Он ничего не понимал в литературе…
Незадолго до своей смерти в 1910 году Марк Твен говорил друзьям: "Мне понадобилось 15 лет для того, чтобы понять, что у меня нет никакого литературного таланта. Но было слишком поздно. Я уже не мог отказаться писать, мои книги сделали меня знаменитым".
Это не просто смешное высказывание. Как известно, у Марка Твена не было изысканного художественного вкуса, и он не мог по достоинству оценить произведения искусства. Самые тонкие психологические романы заставляли его лишь недоуменно пожимать плечами. Признанные по всей Европе произведения, по его мнению, мало чем отличались от рассказов краснокожих. Стоит ли удивляться, что при этом он не мог по достоинству оценить свой собственный талант. Но, говоря его же словами, "не будем чересчур привередливы. Лучше иметь старые подержанные бриллианты, чем не иметь никаких".
Второй, после... водопада
Твен не боялся смерти и чувство юмора сохранял до самого дня ее прихода. За несколько недель до смерти родные перевезли его на Бермудские острова. Там было тепло и тихо. Там, уже угасавший, Твен подружился с маленькой дочерью хозяйки. Он будет всячески баловать ее и смешить. Он даже станет делать вид, что жутко ревнует свою маленькую приятельницу к ее столь же маленькому товарищу, "кровавому бандиту" Артуру. За несколько дней до смерти он пошлет ей книжку с запиской: "Пусть Артур прочтет эту книгу. В ней есть отравленная страница…"

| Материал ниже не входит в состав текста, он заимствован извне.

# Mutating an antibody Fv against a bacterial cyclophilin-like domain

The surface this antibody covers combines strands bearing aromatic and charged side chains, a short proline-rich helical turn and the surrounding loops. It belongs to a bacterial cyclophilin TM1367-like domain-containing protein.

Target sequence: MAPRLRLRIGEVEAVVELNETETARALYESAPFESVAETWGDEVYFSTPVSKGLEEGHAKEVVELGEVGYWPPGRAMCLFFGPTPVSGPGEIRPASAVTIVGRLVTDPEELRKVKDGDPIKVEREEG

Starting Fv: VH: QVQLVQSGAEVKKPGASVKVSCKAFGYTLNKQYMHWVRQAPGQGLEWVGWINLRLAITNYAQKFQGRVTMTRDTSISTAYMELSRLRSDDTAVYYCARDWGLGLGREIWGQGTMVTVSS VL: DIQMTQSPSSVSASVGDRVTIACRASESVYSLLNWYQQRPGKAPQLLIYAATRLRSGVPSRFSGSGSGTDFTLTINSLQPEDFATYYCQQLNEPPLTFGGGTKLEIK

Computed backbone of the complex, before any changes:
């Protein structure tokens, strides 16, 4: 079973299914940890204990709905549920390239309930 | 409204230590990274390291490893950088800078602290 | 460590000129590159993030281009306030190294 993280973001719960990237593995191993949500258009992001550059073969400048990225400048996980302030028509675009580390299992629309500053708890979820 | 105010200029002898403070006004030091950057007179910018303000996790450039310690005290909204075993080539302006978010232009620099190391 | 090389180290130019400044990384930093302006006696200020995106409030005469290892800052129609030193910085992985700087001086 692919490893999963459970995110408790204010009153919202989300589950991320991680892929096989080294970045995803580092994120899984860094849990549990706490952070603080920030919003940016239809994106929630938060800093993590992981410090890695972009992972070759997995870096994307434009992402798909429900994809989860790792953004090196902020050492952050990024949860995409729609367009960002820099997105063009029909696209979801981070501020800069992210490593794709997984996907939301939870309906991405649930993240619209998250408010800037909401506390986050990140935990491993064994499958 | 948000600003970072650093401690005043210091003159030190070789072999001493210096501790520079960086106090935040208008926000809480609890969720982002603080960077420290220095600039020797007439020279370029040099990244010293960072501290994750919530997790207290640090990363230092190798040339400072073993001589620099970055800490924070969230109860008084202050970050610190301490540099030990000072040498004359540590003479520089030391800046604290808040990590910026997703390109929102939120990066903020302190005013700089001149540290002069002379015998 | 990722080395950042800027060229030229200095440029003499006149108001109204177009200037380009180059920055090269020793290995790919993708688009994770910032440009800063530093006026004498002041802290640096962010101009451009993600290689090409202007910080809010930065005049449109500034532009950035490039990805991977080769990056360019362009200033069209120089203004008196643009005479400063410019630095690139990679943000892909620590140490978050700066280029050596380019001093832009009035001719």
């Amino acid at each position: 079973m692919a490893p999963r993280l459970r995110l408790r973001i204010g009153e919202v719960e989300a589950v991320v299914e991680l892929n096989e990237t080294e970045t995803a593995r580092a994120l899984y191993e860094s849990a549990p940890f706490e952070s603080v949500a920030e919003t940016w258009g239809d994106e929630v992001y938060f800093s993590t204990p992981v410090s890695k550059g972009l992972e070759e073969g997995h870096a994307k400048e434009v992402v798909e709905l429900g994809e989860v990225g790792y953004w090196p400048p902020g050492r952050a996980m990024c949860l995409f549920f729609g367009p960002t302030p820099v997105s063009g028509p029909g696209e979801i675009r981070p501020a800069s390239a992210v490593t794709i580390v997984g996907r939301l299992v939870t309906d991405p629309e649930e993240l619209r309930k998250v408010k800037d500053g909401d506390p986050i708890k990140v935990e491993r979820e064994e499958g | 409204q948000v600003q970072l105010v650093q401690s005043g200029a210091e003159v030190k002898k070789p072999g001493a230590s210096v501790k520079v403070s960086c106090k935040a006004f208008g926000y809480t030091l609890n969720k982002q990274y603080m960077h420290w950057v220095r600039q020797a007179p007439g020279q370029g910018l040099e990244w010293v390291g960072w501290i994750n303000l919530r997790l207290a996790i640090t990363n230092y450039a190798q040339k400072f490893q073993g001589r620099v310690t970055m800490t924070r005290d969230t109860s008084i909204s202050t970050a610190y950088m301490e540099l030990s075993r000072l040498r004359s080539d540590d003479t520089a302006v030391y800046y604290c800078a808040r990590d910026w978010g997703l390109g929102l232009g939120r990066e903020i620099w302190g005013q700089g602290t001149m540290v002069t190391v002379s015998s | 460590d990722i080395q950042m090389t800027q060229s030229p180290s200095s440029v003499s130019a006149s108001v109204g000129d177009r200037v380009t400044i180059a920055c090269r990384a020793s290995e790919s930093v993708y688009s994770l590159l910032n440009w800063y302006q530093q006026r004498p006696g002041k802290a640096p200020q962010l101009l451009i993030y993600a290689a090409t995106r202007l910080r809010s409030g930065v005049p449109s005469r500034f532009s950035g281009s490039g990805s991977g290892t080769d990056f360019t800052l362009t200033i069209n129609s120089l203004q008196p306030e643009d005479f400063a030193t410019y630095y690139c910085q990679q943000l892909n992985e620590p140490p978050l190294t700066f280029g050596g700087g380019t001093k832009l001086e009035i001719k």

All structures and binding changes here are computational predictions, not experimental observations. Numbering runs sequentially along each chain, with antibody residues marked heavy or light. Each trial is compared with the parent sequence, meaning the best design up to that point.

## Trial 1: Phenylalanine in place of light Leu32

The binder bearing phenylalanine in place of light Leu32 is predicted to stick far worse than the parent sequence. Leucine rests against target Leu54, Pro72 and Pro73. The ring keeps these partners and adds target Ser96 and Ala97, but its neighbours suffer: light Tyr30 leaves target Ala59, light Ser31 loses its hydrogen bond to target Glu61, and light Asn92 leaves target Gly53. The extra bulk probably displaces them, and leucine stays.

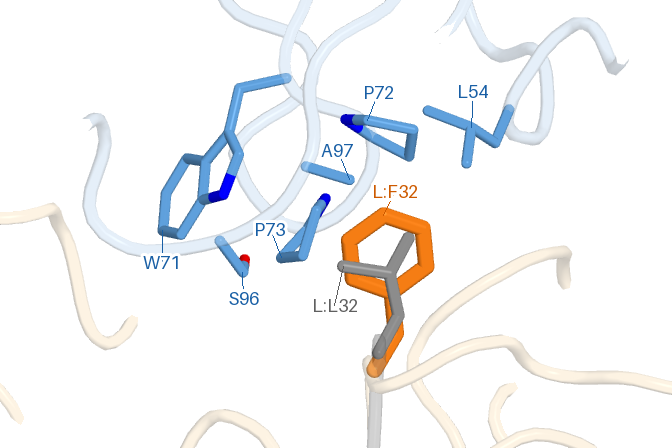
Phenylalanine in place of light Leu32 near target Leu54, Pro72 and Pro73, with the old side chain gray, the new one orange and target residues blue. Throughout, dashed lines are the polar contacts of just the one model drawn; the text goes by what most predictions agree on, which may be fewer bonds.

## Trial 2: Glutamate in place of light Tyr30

Когда Твена не станет, его современник, Уилбер Несбит, скажет в день его похорон: "Единственное горе, что Марк Твен причинил миру, -- это то, что он умер". Долгие годы Твен был для всего мира самым известным из американцев, много известнее американского президента. Туристы приезжали в Америку смотреть Ниагарский водопад и писателя Марка Твена… Одна из газет назвала его "второй достопримечательностью Америки". После этого Твен стал так подписывать свои письма. Письма шли к нему со всех уголков земли. Почти всегда на них был один и тот же адрес: "Америка, Марку Твену". И они легко находили своего адресата.